**Exercise aim:**
Locate the line that contains "N38S beside target A10 and N13." in the entries below, then repeat it and every following line through the line that contains "## 4. F32L and L39N", exactly, and no others.

*** Records provided ***

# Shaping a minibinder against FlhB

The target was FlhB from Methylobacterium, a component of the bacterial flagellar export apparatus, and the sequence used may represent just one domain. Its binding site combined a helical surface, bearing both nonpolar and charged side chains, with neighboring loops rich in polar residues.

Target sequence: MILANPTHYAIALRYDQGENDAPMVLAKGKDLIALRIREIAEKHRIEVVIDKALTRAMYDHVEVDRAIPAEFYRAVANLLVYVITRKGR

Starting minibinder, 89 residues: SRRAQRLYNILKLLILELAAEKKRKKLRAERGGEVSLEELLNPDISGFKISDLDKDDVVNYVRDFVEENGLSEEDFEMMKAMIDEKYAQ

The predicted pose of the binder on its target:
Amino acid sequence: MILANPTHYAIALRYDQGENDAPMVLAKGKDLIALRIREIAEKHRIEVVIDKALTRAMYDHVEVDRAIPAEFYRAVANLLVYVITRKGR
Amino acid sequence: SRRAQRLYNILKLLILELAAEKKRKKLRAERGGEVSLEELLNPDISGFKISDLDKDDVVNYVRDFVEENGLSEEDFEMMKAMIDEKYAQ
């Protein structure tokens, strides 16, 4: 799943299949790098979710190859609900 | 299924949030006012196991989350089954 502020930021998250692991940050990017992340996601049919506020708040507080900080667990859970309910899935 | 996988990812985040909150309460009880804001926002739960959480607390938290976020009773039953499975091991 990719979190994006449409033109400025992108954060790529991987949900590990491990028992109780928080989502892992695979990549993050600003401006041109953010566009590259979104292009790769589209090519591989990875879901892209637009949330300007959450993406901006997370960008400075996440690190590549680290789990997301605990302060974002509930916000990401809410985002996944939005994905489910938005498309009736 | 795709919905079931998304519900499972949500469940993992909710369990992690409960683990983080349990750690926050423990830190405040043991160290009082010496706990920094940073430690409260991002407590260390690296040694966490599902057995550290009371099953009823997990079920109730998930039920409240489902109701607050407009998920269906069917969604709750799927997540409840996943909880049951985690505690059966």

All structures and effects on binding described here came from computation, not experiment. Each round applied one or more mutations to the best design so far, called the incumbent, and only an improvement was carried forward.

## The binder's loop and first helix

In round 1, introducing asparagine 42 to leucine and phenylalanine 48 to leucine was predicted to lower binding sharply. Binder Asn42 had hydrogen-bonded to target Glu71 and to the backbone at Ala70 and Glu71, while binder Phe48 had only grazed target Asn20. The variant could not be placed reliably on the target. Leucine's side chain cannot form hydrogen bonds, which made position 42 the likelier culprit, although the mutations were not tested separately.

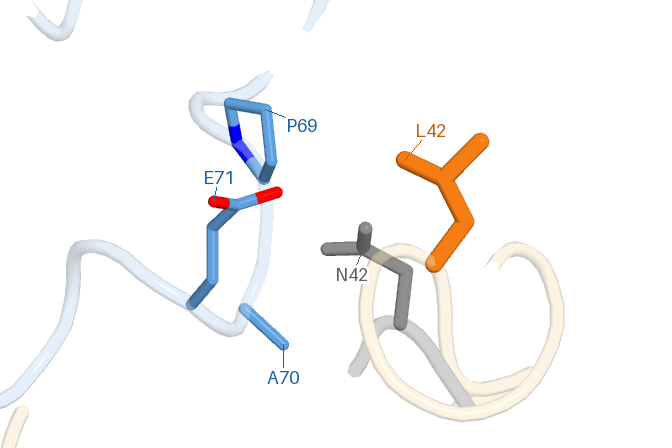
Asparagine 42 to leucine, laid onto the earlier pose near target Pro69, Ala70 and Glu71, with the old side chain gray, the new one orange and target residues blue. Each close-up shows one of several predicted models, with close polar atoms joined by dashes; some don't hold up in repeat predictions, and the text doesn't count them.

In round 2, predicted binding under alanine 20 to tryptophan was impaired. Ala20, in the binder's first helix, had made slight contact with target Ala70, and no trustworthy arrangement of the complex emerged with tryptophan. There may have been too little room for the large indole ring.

*** End of Records provided ***
*** Records provided ***

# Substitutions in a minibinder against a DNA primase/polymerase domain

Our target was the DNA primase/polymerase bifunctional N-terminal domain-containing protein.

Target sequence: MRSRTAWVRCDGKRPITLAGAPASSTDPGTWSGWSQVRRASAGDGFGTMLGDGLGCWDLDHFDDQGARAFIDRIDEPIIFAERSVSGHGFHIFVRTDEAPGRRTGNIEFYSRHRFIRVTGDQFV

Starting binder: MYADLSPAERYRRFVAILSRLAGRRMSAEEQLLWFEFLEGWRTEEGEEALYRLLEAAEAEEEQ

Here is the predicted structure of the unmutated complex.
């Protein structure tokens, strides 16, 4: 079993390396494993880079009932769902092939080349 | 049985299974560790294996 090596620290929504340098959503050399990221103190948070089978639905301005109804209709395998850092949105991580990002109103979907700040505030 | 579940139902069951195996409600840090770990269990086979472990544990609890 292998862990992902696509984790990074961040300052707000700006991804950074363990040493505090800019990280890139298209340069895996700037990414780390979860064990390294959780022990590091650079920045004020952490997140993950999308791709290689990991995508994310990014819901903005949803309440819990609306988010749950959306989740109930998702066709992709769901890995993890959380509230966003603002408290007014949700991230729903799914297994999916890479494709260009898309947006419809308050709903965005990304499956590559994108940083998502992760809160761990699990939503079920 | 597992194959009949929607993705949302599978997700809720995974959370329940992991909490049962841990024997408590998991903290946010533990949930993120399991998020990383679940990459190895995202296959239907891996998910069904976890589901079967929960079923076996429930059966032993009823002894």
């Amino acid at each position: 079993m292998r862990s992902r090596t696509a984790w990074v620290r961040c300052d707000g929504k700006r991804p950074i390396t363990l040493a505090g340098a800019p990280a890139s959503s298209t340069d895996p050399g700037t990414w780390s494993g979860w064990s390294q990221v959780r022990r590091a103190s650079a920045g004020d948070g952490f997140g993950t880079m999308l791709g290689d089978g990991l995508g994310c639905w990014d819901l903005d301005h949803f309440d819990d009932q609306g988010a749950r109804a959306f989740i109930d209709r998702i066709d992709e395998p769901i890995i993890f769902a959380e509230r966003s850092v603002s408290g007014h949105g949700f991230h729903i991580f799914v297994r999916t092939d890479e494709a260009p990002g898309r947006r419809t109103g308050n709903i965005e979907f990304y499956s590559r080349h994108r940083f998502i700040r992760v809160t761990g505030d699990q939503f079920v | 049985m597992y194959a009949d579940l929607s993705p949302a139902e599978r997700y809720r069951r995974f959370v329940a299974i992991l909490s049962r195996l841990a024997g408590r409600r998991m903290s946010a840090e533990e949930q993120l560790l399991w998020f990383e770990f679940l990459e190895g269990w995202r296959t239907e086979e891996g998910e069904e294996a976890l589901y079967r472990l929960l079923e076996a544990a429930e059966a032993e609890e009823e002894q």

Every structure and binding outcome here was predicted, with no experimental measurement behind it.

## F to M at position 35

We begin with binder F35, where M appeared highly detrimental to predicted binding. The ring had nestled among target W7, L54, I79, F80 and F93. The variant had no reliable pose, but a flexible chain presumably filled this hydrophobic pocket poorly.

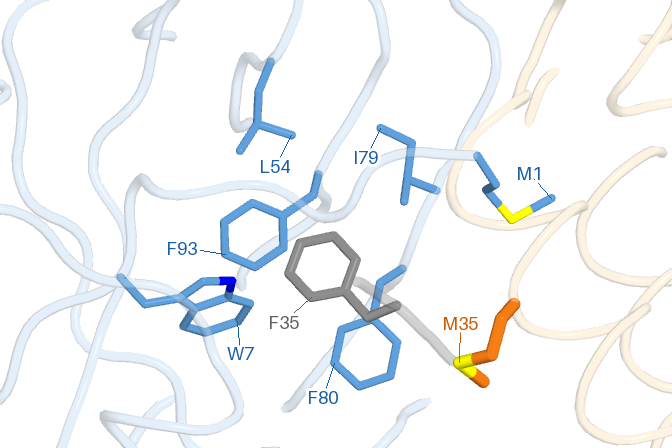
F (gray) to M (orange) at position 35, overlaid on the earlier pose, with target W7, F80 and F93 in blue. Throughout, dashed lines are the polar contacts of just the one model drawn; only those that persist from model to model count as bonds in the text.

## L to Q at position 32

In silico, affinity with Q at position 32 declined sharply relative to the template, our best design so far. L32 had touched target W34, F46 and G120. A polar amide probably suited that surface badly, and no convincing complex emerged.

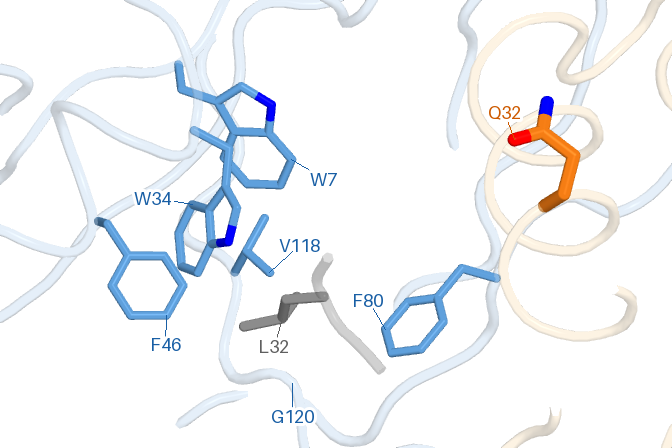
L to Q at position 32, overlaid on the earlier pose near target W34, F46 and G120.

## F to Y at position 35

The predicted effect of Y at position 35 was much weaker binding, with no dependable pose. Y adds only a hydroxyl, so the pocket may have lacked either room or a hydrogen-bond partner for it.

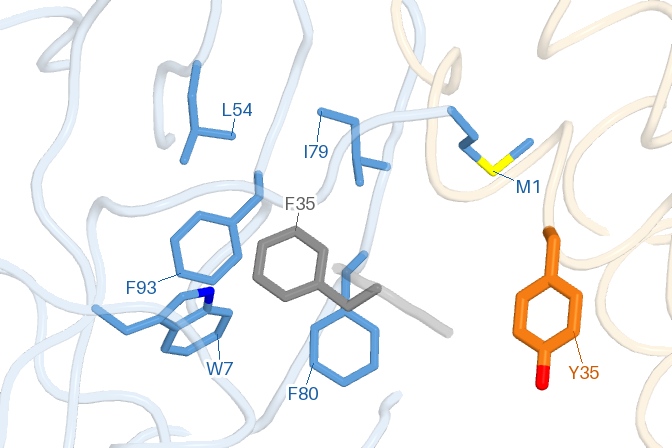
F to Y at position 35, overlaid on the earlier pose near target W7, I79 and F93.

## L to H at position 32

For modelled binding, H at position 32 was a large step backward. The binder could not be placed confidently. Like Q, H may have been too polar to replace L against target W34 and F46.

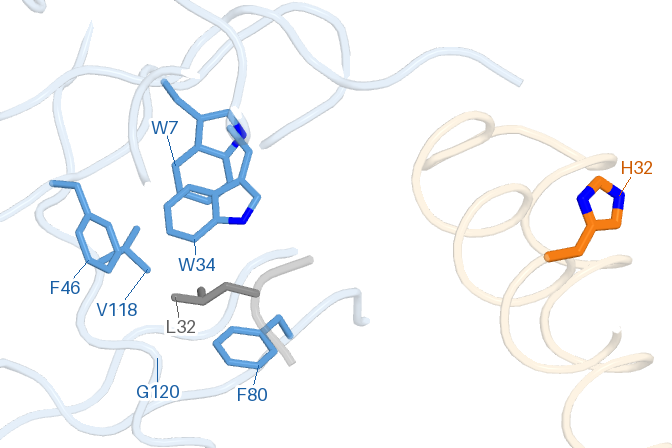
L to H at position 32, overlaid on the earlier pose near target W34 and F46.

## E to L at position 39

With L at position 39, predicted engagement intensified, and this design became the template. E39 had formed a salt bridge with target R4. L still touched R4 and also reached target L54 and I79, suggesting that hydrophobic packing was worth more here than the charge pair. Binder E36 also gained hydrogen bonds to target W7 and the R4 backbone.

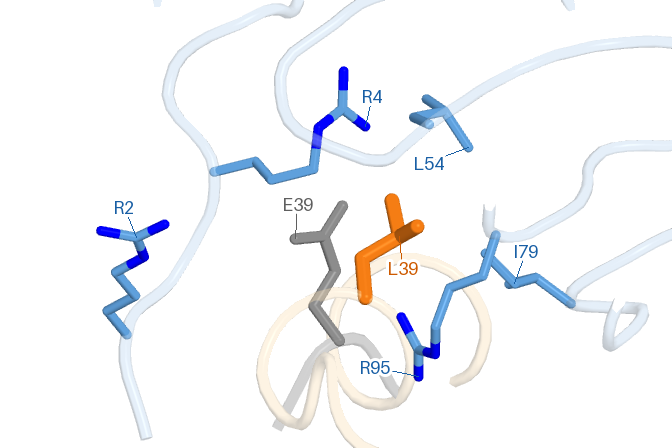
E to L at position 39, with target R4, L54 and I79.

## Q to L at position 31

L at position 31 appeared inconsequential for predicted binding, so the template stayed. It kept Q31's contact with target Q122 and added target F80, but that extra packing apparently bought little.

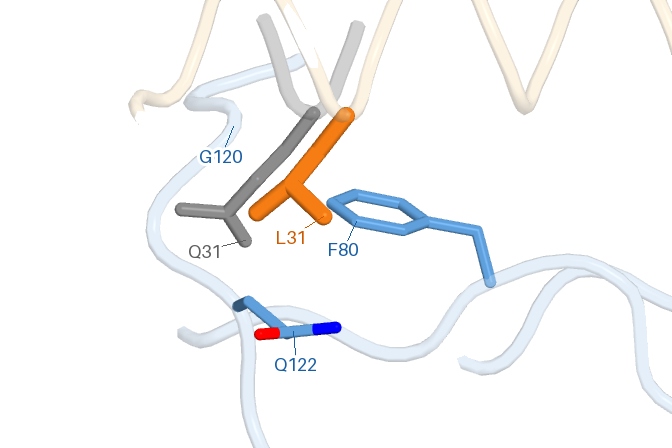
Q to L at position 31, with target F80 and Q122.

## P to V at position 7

*** End of Records provided ***
*** Records provided ***

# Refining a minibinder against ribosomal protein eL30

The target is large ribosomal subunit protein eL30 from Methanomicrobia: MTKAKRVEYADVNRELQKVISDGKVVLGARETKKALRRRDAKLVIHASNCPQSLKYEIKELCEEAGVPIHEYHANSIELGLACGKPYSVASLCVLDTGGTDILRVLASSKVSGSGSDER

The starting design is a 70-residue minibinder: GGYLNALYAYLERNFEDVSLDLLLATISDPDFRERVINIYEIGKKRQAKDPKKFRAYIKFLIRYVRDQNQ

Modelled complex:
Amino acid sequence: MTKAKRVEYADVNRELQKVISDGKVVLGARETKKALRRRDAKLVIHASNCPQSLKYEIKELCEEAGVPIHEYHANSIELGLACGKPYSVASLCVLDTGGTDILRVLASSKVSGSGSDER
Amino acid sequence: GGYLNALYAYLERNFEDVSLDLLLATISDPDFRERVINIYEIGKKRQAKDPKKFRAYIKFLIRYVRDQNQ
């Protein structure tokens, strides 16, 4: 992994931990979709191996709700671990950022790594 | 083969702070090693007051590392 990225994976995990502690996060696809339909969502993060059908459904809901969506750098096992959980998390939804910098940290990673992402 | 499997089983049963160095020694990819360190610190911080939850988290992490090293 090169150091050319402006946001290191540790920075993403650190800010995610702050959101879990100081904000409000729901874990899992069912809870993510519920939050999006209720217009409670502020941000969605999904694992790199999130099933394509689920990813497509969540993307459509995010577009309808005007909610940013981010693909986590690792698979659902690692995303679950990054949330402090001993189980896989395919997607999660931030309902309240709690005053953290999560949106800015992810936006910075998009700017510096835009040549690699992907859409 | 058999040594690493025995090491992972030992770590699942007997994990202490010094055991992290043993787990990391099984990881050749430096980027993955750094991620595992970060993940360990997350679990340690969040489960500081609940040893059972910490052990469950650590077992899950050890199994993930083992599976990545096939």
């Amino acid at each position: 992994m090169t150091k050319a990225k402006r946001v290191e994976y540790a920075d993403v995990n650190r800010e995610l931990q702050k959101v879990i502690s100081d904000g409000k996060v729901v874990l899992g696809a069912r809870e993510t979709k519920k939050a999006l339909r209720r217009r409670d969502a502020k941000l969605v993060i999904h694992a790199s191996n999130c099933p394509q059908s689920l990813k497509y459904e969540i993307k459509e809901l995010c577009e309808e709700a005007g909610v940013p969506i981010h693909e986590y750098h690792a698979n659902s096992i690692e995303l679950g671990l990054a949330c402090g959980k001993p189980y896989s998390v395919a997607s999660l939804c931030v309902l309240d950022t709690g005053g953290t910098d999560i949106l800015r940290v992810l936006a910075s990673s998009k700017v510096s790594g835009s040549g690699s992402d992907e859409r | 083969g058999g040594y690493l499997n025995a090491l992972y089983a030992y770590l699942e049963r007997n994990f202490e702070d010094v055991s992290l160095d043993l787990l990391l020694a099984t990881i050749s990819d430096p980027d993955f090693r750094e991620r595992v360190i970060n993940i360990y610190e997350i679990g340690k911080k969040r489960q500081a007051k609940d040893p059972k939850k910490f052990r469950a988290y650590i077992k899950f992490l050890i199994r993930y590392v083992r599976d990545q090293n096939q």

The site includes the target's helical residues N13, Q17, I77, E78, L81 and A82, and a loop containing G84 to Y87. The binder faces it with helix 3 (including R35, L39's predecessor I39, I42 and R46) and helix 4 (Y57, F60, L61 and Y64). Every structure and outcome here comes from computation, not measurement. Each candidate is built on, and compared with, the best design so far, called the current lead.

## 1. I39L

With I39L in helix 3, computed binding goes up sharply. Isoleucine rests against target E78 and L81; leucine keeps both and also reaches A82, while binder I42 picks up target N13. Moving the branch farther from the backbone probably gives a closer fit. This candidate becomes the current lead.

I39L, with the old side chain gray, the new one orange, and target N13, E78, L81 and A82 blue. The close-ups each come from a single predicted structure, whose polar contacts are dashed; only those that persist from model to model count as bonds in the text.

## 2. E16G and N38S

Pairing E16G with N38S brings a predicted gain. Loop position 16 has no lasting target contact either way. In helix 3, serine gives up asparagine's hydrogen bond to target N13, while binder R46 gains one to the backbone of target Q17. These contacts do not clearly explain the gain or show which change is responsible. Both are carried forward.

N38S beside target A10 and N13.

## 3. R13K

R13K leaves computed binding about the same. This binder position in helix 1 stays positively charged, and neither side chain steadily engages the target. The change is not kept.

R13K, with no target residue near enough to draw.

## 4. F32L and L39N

*** End of Records provided ***

**Reply to the task:**
N38S beside target A10 and N13.

## 3. R13K

R13K leaves computed binding about the same. This binder position in helix 1 stays positively charged, and neither side chain steadily engages the target. The change is not kept.

R13K, with no target residue near enough to draw.

## 4. F32L and L39N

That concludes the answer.